2) APFS was, from inception, planned and designed around the use of solid state storage only — and fast at that (direct-SATA, PCIe/NVMe, and up).
That's the surface propaganda, and any claim made by Apple must be viewed through a lens of knowing that they are skinsuit over an intelligence operation. Their ulterior goal is to surveil the user 24/7. Previously this had been done by enticing the user with a server-based cloud ecosystem; with Catalina, the OS itself would finally become fully integrated, with all app use monitored (this resulting in Spotlight Indexing and other telemetry apps going into crazy mode).
This greatly-increased amount of disk access (where previously a GUI OS' job was to interpret device input, then stand silently by until the next) was of course much quicker on an SSD. --So, how to get everyone into an SSD? Easy: design a new version of the OS (Catalina),
then make it an upgrade path for machines with regular spinner drives.

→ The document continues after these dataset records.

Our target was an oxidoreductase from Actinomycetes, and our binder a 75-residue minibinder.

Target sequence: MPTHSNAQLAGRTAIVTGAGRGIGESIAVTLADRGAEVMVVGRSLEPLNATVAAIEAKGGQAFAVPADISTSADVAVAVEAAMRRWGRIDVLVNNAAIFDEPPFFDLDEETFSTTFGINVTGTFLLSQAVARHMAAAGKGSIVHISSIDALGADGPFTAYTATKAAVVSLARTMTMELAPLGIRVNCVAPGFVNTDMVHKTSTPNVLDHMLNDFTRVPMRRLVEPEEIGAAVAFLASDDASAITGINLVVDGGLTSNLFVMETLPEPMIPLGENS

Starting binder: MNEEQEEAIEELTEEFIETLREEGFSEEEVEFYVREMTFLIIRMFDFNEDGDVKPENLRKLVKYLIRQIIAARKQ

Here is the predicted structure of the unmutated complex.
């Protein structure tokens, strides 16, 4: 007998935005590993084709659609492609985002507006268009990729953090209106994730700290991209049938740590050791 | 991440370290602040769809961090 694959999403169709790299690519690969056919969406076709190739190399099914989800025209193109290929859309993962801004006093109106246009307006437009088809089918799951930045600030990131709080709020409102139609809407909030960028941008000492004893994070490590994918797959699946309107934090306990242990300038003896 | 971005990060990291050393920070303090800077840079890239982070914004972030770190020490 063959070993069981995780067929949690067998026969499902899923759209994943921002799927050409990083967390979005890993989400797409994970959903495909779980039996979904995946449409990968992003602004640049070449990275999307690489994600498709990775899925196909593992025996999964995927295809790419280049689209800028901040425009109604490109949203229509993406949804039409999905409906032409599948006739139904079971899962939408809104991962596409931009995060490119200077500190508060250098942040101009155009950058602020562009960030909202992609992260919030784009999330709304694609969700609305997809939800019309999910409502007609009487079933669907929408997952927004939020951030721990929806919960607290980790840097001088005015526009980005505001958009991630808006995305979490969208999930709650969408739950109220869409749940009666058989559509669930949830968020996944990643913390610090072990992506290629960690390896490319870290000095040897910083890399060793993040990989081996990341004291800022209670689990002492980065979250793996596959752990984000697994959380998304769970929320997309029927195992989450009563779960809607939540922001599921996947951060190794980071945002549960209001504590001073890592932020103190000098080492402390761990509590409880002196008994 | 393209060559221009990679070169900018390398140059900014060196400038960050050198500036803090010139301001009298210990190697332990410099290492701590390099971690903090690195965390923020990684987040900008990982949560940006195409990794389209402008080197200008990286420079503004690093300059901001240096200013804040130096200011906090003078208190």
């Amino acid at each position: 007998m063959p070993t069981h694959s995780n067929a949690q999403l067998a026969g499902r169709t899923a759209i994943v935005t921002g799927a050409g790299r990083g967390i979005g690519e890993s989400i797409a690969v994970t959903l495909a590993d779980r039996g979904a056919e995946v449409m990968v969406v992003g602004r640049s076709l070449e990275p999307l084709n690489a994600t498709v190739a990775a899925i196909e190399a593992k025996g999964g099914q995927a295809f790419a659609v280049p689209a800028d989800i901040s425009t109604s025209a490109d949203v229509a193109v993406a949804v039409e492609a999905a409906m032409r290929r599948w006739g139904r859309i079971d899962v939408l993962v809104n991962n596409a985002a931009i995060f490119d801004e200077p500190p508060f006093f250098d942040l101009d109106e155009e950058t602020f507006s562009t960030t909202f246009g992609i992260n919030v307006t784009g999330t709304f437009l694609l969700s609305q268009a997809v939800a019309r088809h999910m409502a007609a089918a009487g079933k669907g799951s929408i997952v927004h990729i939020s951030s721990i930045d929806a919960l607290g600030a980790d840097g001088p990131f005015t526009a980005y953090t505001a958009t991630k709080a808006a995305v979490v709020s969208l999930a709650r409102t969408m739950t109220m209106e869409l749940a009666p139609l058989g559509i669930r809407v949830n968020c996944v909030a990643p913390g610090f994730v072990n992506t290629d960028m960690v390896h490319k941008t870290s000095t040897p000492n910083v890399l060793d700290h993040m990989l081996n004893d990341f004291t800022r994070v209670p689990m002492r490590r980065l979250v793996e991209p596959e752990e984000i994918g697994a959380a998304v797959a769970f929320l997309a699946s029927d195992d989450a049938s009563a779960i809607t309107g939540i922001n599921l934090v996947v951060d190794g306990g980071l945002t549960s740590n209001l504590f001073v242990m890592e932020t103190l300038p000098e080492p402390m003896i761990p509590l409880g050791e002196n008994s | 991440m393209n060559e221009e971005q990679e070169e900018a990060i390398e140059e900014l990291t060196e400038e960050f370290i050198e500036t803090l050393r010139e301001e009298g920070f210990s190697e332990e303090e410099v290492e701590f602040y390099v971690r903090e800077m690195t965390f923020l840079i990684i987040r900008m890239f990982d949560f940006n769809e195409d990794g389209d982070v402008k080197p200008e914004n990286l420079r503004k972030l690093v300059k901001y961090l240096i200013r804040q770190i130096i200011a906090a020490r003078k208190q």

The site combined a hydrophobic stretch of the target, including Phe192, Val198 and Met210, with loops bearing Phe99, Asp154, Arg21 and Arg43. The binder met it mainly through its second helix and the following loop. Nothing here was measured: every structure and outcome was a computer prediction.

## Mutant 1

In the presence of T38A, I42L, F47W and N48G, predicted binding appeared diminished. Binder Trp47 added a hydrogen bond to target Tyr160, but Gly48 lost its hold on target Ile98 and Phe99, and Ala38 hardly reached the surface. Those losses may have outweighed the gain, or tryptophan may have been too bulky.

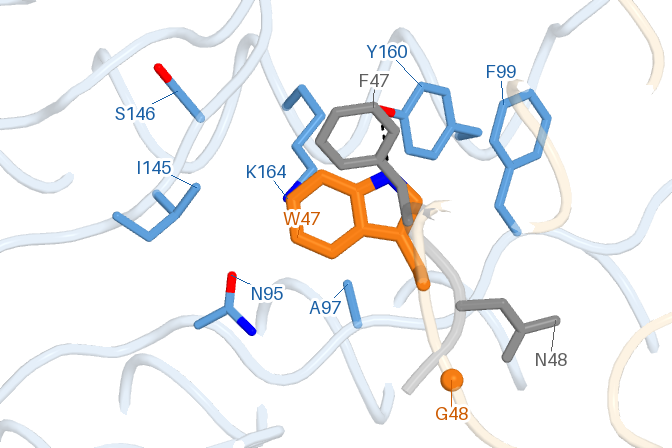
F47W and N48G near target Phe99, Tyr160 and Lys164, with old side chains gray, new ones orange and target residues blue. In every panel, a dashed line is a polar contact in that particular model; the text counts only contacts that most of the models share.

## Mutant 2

Those machines will now run sluggish, and their users replace them with new silicon product restricted from the running older versions of the OS.
Now none of this increased disk churning requires a new file-system, and APFS is
not faster on an SSD than HFS+ is. (When I rag on APFS for being a disk-grinder, I'm really critiquing OS versions that require it, or Catalina+.) High Sierra and Mojave do not have any speed benefits running in APFS over HFS+, and my copious anecdotal experience suggests that its slower (if only for the additional overhead of the OS now managing a user data partition rather than a user folder).

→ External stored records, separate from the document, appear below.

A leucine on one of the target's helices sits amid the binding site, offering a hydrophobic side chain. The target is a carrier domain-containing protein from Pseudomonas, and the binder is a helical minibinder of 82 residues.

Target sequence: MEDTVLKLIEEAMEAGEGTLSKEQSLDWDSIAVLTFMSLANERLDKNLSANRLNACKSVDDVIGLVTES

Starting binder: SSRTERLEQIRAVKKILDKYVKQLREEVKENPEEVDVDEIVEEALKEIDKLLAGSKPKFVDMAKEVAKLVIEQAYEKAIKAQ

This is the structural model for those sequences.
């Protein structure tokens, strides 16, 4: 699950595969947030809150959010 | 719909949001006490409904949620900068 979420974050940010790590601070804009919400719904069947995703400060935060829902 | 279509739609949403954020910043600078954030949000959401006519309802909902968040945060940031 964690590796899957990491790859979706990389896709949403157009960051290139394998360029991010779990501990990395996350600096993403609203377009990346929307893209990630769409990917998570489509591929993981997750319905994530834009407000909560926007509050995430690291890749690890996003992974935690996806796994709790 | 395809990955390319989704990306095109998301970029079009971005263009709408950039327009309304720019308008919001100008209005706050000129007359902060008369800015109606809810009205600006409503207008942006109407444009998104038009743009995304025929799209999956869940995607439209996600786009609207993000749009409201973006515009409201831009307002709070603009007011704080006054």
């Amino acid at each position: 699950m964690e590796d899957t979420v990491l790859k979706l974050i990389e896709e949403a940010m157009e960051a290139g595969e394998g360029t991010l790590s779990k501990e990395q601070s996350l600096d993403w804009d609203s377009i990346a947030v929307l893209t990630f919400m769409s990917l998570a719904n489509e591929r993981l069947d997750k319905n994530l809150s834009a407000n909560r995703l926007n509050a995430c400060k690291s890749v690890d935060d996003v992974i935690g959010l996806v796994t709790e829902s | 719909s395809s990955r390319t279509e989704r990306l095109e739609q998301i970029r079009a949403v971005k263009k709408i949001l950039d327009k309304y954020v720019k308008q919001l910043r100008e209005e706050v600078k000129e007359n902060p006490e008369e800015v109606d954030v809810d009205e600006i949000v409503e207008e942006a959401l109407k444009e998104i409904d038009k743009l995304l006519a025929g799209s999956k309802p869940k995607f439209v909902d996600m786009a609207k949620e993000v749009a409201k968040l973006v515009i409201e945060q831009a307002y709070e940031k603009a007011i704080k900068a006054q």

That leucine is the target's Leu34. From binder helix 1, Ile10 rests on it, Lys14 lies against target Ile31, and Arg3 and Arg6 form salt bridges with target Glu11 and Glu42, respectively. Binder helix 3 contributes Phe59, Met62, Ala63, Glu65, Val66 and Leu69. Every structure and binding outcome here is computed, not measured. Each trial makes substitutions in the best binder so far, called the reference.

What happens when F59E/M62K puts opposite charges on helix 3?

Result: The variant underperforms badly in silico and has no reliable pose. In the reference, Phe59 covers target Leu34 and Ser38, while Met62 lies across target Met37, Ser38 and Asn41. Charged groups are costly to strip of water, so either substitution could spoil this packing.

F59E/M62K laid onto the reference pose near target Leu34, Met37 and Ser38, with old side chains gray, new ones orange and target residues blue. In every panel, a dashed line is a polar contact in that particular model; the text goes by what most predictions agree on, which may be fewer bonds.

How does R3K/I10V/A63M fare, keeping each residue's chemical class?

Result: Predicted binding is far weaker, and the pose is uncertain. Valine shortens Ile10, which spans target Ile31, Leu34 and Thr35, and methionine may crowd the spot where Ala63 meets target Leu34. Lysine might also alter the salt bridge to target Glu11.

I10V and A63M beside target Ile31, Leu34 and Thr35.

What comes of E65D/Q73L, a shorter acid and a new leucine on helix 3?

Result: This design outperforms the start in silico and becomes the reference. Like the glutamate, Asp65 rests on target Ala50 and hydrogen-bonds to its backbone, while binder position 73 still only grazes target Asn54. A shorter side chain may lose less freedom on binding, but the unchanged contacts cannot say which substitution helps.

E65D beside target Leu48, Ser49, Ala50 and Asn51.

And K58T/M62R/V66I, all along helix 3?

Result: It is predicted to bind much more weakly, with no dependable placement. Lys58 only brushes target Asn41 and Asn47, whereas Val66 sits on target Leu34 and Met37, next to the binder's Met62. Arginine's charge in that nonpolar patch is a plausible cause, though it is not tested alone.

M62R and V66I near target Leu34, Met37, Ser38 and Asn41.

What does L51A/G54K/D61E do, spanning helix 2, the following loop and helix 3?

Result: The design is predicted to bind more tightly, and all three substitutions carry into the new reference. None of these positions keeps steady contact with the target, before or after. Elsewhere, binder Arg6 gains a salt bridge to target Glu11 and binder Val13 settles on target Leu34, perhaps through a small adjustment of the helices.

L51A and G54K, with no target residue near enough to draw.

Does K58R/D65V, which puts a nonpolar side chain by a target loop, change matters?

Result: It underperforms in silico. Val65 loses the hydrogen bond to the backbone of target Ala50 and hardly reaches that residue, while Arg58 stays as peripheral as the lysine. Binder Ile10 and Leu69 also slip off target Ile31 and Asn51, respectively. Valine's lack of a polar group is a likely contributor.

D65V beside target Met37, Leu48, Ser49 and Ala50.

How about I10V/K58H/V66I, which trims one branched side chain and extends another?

I remember when this GUI OS booted off an 800k floppy diskette, and was reasonably snappy.
Based on my experiences with High Sierra, I would not dream of trying to run Mojave on a regular basis from a spinner,
I do it all the time: 1) Clone Mojave into an HFS+ partition at the "front" of the drive (usually a two-step cloning process), and 2) disable MRT, Spotlight Indexing, software update, and a few other pieces of telemetry in Terminal. 3) Once you've tailored your "master", you can keep cloning it to other machines with CCC5 and GetBackupPro3 -- which is precisely what I do when I pick up a 2015 i5 iMac with a 1TB spinner at the recycler; they literally run four times faster with Mojave/HFS+ than Catalina (or higher), and Mojave/HFS+ is not worse than High Sierra (which I put on 2009 to 2011 pre-"metal" machines).
3) Harvesting gets blocked sufficiently well with the robust use of Little Snitch and also the adding of unwanted stuff to the /etc/hosts file.
RadioSilence is better than Little Snitch, but neither of them thwart Apple's OS-built-in snooping, and weren't designed for that purpose. Even if all the garbage in Catalina+ could be ripped out/turned off, you're still dealing with all of its other baggage, e.g., murder of 32bit, etc.
We have to come to terms with the fact that the MacOS and Windows platforms are both now fully
enshattified, and that our remaining choice is to use the best older versions (Mojave & High Sierra), Win10) while we wait for Linux to pick up the slack.